For those who find plain boiled cauliflower somewhat bland then I’d recommend stir frying. If you don’t like cauliflower under any circumstances then don’t grow them or, if you do, feel at liberty to give them to the pigs.

Thursday 8 February 2018

Time up for Davy

Today Davy’s time was up. Davy was our ram who we’ve had for three years. Over the summer it will be time to introduce new blood into our flock with a new ram ready for tupping in the autumn. I would have liked to have sold him on as he still had two or three years tupping potential in him. On the negative side, as he has got older he had become increasingly assertive (though not overtly aggressive) with a propensity for head butting and I could never risk turning my back to him. 

As there were no takers we took Davy to the abattoir early this morning and he will be enjoyed as mutton instead.

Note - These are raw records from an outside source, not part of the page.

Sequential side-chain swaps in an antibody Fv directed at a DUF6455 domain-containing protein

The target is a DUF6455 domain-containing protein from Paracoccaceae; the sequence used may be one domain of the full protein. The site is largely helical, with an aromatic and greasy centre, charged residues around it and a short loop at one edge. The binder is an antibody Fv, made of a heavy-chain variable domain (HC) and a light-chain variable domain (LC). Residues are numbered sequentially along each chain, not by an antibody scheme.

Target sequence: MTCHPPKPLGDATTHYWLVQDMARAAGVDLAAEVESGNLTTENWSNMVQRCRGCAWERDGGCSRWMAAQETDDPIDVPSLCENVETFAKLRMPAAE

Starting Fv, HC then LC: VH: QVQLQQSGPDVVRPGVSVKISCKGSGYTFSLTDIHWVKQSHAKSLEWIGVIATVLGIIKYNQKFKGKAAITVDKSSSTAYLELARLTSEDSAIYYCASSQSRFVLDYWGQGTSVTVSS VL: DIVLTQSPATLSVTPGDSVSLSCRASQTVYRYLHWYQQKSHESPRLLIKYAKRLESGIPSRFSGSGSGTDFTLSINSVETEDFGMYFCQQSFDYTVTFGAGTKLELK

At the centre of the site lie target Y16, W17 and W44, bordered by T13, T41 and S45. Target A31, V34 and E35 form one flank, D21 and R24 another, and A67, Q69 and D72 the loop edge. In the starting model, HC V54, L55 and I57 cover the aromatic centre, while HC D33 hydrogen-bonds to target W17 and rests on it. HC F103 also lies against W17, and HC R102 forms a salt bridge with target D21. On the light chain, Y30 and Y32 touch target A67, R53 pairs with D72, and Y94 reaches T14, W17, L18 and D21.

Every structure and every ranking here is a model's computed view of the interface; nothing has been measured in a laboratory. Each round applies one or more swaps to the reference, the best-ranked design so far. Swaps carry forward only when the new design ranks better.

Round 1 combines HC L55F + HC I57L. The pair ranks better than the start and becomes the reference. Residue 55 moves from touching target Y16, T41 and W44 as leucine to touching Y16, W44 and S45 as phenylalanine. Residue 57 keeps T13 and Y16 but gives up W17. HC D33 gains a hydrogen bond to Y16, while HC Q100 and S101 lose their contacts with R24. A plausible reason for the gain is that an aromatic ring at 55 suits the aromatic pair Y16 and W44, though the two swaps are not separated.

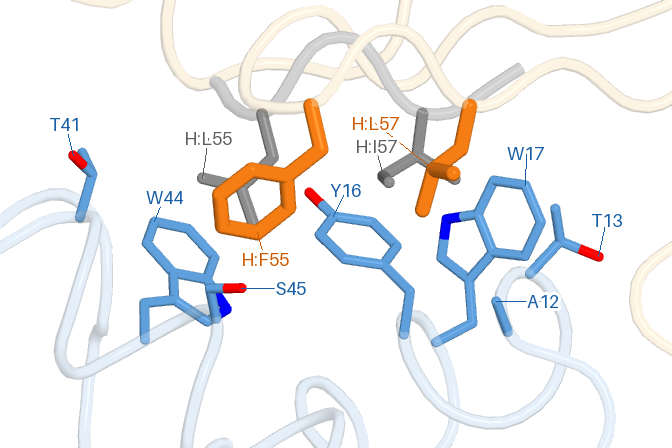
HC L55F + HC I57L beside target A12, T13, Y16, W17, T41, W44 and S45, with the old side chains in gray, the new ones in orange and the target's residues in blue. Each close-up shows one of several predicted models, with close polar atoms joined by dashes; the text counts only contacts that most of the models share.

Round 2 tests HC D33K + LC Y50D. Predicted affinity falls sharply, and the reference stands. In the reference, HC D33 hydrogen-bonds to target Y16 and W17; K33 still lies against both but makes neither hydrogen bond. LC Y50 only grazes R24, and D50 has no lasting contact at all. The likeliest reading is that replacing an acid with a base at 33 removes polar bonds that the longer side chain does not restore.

This is an inevitable consequence of eating meat, but in this case Davy lived an unpressured existence in his patrician role to our small flock of Wiltshire Horn sheep.

During those times when Davy had to be kept separate from the ewes, he had a companion wether (a castrated ram) who was in fact one of his sons. Now Davy is gone the wether has joined the ewes and all the adult sheep are back together with last year’s lambs. We currently have five breeding ewes, three ewe lambs born last year and the wether - 9 all told. It’s a small flock but near to our limit for the amount of grazing we have available. 

I’ve started to give them additional feed as the adult ewes are due to lamb in mid-March. It’s in the last four or so weeks of gestation that the prospective lambs put on a lot of growth so the ewe’s nutritional needs are greater. It won’t be long before flock numbers rise again.